Stored dataset items
+ + + + + + +
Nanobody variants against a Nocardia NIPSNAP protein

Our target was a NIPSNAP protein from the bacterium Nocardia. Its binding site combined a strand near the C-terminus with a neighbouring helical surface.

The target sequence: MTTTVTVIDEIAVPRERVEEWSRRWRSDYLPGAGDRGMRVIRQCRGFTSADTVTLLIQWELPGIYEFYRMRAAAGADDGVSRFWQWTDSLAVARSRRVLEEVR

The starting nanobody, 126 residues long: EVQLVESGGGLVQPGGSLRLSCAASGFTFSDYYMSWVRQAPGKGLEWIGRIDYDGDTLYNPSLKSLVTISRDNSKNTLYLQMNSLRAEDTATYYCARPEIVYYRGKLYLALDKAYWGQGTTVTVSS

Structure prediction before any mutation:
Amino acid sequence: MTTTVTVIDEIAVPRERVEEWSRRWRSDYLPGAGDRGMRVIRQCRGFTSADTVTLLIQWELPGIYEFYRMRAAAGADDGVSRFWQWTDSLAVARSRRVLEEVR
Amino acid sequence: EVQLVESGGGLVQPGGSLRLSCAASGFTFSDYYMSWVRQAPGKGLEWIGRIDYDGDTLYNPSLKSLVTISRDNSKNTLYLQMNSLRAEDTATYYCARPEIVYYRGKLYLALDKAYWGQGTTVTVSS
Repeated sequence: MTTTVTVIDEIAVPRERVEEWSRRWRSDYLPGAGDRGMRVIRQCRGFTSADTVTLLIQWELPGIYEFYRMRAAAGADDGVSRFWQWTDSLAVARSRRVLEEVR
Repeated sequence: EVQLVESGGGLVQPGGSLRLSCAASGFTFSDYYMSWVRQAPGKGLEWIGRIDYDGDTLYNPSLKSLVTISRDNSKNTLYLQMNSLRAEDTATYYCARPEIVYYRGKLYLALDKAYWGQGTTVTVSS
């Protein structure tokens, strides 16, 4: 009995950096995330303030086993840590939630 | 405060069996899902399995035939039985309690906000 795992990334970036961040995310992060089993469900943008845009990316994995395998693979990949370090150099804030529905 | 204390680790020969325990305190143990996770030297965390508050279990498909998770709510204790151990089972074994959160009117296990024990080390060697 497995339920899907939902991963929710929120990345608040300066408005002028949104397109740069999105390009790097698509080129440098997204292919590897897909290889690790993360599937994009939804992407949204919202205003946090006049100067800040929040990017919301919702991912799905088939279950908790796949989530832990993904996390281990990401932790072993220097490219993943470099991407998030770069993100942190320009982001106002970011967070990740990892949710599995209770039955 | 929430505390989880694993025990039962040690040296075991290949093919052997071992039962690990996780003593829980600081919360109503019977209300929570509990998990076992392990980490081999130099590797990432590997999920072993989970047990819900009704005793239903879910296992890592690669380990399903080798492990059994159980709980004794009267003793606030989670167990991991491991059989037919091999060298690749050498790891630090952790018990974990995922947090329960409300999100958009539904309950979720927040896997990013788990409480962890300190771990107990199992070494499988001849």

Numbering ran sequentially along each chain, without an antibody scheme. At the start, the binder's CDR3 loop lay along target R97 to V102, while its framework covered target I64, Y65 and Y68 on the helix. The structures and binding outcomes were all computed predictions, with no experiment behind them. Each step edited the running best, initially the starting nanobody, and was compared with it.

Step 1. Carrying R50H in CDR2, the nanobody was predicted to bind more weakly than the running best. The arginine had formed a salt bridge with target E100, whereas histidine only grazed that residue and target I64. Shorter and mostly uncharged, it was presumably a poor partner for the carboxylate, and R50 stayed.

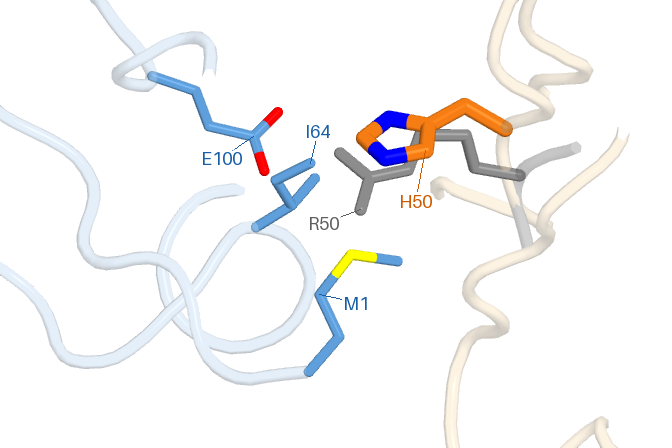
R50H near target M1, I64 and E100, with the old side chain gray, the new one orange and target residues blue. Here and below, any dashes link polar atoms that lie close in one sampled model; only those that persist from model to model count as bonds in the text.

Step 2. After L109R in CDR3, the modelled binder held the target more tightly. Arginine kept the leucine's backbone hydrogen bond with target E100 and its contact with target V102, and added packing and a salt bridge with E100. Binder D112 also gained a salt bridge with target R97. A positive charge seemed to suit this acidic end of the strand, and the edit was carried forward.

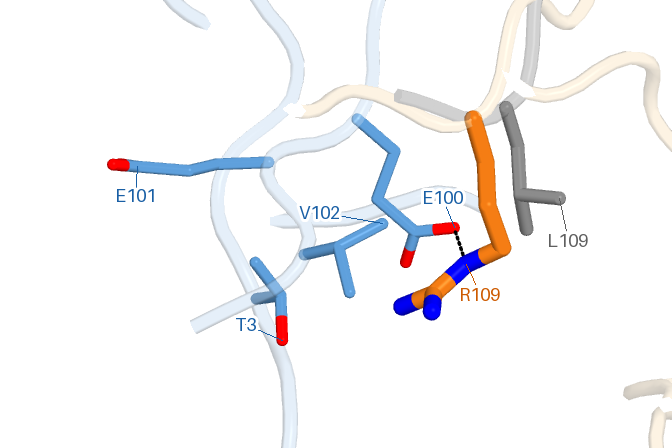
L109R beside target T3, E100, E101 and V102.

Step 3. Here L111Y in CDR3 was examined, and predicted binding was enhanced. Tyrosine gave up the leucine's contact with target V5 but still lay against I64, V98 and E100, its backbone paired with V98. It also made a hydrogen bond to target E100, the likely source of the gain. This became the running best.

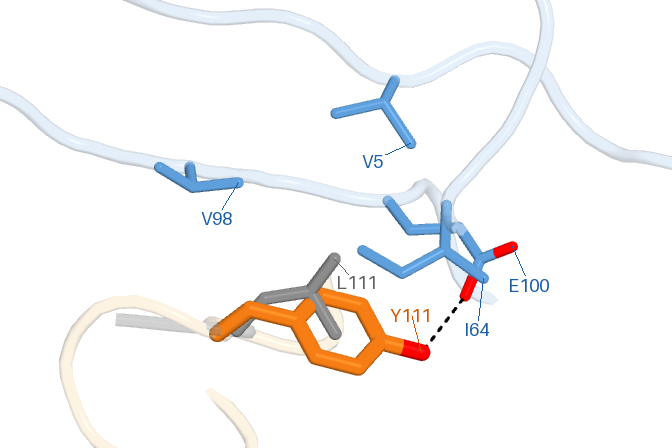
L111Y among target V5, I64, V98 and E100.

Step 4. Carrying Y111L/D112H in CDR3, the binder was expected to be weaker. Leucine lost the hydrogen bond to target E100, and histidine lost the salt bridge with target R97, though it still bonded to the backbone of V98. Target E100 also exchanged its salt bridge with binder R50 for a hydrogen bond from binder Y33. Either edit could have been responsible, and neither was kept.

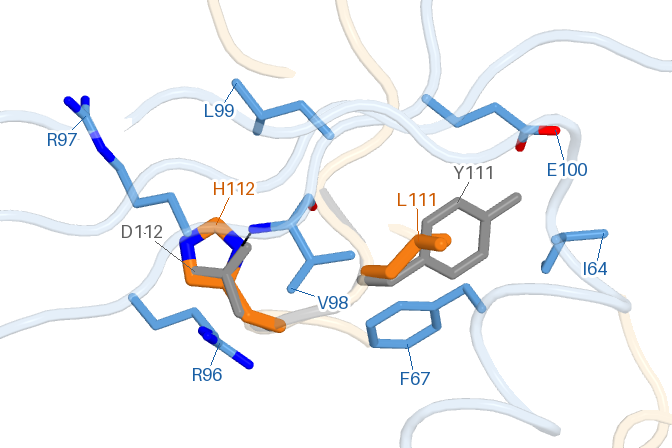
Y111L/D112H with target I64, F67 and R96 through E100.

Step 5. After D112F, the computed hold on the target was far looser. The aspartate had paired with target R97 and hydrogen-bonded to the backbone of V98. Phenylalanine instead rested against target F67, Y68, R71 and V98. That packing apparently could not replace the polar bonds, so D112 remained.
+ + + + + + +
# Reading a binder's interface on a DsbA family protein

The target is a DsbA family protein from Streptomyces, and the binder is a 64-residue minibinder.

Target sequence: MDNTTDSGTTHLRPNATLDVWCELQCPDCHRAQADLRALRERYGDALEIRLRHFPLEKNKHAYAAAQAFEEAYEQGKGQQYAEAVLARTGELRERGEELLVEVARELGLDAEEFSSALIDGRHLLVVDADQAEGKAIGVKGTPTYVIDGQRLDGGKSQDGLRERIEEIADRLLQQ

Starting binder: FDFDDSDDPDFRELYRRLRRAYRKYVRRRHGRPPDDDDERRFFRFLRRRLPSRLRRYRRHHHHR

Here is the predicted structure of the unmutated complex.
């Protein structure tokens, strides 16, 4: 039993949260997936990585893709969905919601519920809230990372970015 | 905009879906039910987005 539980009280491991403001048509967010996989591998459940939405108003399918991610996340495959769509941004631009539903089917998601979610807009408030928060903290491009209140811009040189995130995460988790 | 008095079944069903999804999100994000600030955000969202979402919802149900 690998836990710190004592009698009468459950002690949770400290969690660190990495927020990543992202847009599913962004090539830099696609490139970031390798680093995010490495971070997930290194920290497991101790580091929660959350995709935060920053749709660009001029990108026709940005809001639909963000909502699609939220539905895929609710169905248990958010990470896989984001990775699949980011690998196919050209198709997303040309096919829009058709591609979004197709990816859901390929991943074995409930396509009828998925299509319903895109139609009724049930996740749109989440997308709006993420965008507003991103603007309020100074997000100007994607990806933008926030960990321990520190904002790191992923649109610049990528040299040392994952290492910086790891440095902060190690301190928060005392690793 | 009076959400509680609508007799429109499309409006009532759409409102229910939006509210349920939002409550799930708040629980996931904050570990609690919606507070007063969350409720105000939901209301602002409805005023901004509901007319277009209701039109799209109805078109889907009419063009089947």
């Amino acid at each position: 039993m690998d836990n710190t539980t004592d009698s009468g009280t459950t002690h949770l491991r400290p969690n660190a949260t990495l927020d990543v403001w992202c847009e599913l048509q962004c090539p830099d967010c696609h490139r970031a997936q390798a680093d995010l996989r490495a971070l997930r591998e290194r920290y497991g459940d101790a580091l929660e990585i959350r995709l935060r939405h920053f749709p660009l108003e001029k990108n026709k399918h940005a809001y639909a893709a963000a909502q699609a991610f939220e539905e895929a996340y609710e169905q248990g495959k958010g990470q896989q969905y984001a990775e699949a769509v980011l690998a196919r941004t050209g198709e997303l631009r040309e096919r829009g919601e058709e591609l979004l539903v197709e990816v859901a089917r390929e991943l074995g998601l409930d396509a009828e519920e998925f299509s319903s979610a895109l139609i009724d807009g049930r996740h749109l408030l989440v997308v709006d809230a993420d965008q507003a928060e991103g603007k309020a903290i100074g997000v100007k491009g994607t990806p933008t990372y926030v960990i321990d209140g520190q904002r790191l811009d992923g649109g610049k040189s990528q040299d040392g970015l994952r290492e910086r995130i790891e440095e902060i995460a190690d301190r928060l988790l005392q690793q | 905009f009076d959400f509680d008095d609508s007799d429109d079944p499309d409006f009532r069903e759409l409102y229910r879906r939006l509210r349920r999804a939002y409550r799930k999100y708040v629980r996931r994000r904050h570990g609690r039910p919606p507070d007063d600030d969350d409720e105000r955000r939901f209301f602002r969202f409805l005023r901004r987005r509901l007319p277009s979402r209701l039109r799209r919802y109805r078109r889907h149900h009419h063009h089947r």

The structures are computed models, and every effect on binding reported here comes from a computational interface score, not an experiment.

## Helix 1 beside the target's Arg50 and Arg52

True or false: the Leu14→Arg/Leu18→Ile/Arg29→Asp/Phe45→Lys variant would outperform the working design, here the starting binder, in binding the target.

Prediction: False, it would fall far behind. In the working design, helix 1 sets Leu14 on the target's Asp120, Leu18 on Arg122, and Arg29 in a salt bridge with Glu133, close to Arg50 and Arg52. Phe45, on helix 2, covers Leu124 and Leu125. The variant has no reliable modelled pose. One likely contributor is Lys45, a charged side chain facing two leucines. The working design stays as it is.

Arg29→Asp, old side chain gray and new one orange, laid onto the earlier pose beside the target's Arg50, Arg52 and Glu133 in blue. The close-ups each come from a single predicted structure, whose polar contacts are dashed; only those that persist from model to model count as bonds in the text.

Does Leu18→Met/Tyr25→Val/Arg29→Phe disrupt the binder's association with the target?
+ + + + + + +
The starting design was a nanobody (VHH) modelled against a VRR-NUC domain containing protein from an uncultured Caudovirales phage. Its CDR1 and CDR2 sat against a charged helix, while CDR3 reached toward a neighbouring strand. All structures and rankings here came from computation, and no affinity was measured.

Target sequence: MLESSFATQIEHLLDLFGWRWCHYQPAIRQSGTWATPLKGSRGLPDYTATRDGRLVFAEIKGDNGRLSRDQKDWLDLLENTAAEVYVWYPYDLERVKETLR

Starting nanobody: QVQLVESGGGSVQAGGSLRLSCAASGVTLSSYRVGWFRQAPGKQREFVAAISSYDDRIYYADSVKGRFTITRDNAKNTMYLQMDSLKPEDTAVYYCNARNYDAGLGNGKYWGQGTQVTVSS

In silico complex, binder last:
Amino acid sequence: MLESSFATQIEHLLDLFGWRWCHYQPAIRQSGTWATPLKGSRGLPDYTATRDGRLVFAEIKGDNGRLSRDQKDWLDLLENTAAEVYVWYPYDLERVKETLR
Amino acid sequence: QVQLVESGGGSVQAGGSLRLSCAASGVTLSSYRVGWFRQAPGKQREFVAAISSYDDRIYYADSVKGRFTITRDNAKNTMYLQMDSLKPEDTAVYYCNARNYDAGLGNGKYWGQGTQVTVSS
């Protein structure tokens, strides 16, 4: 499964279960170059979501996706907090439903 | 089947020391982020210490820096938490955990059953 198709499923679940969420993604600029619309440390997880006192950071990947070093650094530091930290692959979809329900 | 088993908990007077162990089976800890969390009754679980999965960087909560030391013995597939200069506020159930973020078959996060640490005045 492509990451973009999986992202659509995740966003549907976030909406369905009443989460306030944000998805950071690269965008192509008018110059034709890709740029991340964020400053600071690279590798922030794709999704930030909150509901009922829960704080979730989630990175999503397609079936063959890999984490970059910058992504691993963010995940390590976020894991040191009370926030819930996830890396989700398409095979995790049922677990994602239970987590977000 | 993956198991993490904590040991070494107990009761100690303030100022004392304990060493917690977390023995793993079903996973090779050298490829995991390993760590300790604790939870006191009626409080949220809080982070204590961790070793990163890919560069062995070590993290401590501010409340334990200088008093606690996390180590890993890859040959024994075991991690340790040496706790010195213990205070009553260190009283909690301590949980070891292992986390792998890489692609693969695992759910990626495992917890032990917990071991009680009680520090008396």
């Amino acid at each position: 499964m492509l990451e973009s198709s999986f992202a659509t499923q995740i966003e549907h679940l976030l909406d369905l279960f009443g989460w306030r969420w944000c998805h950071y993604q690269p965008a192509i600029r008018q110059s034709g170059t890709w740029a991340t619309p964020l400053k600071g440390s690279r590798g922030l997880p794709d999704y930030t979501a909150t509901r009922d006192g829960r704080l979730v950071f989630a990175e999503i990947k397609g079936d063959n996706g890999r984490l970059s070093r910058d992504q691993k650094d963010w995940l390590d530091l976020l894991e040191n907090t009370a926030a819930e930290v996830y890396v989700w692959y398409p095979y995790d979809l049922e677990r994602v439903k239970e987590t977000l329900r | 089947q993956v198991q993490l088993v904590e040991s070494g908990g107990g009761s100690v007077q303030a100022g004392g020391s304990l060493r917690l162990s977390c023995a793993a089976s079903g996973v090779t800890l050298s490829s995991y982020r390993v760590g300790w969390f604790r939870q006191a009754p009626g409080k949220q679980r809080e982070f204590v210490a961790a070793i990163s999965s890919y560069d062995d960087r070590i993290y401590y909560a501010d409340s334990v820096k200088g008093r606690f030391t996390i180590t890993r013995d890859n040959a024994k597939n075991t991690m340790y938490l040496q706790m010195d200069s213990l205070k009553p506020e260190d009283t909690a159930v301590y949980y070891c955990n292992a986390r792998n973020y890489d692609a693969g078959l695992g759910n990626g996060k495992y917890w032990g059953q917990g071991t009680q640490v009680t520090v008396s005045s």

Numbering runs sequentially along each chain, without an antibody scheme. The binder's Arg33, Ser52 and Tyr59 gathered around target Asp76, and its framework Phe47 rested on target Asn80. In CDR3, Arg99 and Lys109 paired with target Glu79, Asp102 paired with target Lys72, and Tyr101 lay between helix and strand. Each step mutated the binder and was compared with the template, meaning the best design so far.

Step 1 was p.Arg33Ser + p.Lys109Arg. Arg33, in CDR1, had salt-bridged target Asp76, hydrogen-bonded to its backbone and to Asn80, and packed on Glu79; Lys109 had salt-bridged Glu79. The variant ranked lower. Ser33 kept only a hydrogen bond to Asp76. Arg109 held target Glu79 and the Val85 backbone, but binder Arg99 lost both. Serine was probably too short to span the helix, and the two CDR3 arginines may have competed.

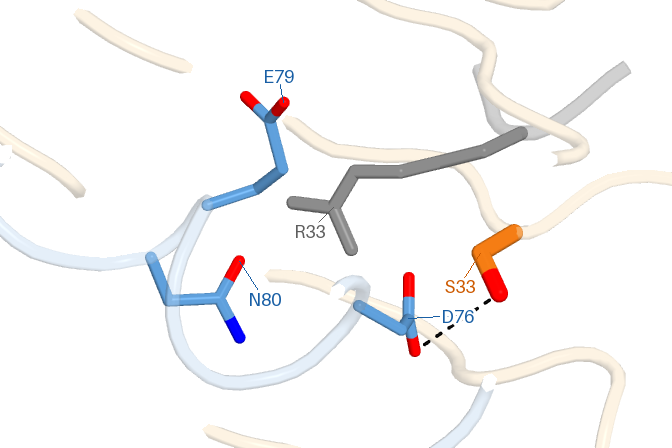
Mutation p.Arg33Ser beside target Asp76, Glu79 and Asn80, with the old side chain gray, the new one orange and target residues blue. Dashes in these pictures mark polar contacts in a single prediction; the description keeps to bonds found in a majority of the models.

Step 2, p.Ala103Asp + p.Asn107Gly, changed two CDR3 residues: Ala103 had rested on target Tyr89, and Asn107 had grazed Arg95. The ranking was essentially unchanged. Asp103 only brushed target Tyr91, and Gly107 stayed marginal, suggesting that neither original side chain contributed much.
+ + + + + + +
[Assigned task]
Beginning at the line with "Prediction: False, it" and stopping after the line with "Does Leu18→Met/Tyr25→Val/Arg29→Phe disrupt", please write out every line of the data above exactly and nothing else.

[Task result]
Prediction: False, it would fall far behind. In the working design, helix 1 sets Leu14 on the target's Asp120, Leu18 on Arg122, and Arg29 in a salt bridge with Glu133, close to Arg50 and Arg52. Phe45, on helix 2, covers Leu124 and Leu125. The variant has no reliable modelled pose. One likely contributor is Lys45, a charged side chain facing two leucines. The working design stays as it is.

Arg29→Asp, old side chain gray and new one orange, laid onto the earlier pose beside the target's Arg50, Arg52 and Glu133 in blue. The close-ups each come from a single predicted structure, whose polar contacts are dashed; only those that persist from model to model count as bonds in the text.

Does Leu18→Met/Tyr25→Val/Arg29→Phe disrupt the binder's association with the target?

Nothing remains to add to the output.